# Apparent indiscrepancy in the average value of phi function

1. Sep 21, 2014

### Whovian

So, while solving a problem a friend came up with involving the Totient function, I ended up doing a bit of research into the average asymptotics of the function. On page 268 of Introduction to the Theory of Numbers, it's mentioned that "The average of order of $\phi\left(n\right)$ is $\frac{6\cdot n}{\pi^2}$. More precisely, $\Phi\left(n\right)=\phi\left(1\right)+\ldots+\phi\left(n\right)=\frac{3\cdot n^2}{\pi^2}+O\left(n\cdot\log\left(n\right)\right)$."

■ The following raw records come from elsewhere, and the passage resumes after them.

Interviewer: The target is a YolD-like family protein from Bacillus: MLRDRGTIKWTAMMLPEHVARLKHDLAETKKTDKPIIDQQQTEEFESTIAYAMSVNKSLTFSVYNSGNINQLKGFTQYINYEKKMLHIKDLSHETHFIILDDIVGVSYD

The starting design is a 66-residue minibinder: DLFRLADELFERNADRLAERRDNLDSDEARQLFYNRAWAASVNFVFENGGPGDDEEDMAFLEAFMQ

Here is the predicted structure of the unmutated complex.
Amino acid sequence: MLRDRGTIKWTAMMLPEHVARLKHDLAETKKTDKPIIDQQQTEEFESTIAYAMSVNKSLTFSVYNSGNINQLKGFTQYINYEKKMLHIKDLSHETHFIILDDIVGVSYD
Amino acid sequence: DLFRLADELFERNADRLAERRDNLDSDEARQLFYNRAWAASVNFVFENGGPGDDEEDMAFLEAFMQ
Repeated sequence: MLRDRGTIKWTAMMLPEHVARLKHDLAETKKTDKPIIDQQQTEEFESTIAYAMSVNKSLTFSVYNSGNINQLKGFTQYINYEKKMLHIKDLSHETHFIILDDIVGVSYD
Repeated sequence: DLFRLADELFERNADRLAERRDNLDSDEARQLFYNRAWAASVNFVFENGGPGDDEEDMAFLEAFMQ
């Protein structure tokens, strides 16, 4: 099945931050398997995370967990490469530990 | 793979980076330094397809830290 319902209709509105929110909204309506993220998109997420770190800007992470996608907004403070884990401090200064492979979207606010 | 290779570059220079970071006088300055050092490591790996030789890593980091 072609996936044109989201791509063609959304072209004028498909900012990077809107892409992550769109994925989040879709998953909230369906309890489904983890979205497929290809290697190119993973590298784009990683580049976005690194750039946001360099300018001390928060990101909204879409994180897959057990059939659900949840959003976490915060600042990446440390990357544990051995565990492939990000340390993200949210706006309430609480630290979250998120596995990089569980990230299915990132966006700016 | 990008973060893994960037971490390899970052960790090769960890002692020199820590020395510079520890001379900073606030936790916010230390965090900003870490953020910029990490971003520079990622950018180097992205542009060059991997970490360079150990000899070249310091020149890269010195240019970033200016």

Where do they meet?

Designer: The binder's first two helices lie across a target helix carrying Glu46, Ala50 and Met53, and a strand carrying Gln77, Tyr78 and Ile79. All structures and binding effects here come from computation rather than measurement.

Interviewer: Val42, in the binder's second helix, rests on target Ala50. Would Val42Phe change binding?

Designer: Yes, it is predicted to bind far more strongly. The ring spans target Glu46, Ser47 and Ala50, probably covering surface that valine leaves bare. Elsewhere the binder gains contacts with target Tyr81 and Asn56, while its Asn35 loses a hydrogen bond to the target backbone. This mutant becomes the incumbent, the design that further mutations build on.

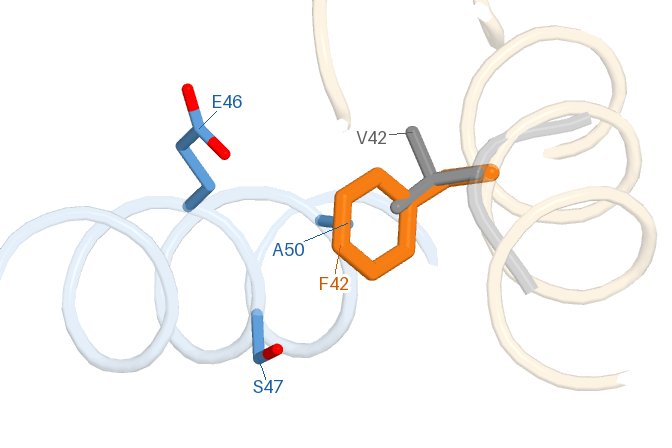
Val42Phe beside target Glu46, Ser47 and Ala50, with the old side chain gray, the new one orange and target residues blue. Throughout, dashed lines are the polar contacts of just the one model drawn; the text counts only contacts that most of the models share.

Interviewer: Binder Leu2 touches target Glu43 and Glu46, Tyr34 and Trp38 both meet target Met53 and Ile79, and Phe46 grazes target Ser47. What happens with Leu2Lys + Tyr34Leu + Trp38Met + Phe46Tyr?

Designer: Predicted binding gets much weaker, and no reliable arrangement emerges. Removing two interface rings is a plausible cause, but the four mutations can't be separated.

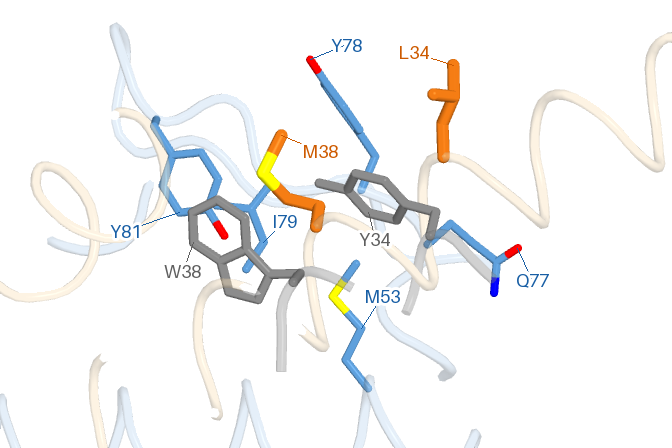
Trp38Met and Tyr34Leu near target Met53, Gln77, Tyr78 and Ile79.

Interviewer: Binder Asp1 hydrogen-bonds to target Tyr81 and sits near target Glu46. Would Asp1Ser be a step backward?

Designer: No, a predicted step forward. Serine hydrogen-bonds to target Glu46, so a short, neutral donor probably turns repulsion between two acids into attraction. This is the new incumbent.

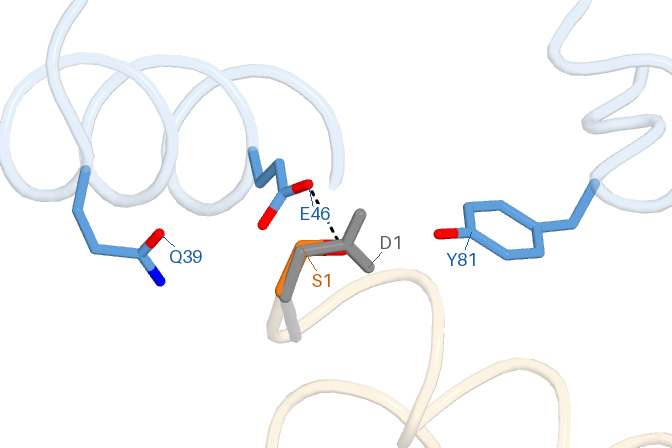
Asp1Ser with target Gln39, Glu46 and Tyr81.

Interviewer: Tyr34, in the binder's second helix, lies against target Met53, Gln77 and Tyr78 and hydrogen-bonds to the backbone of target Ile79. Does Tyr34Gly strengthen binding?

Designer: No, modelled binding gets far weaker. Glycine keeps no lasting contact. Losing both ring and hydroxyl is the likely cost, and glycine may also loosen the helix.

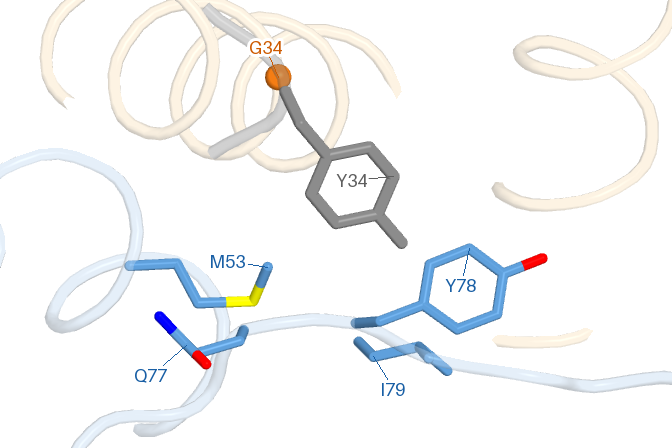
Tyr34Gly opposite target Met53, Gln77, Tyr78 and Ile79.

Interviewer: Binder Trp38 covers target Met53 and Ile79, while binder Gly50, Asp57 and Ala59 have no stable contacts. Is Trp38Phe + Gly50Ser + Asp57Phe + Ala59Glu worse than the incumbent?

My question is, wouldn't this mean $\frac{\phi\left(1\right)+\ldots+\phi\left(n\right)}{n}\approx\frac{3\cdot n}{\pi^2}$, so the average value of the phi function up to n would be approximately $\frac{3\cdot n}{\pi^2}$ and not, as previously stated, $\frac{6\cdot n}{\pi^2}$?

2. Sep 25, 2014

### Petek

Recall that an arithmetic function $f$ is said to be of the average order of a function $g$ if
$$f(1)+f(2) + \cdots + f(n) \sim g(1) + g(2) + \cdots + g(n)$$
Let $f(n)=\phi(n)$ and $g(n)=\frac{6n}{\pi^2}$.
Then $\phi(n)$ has average order $\frac{6n}{\pi^2}$ means that
$$\phi(1)+\phi(2)+\cdots+\phi(n)\sim\frac{6}{\pi^2}(1+2+\cdots+n)$$
and $1+2+\cdots+n\sim\frac{1}{2}n^2$.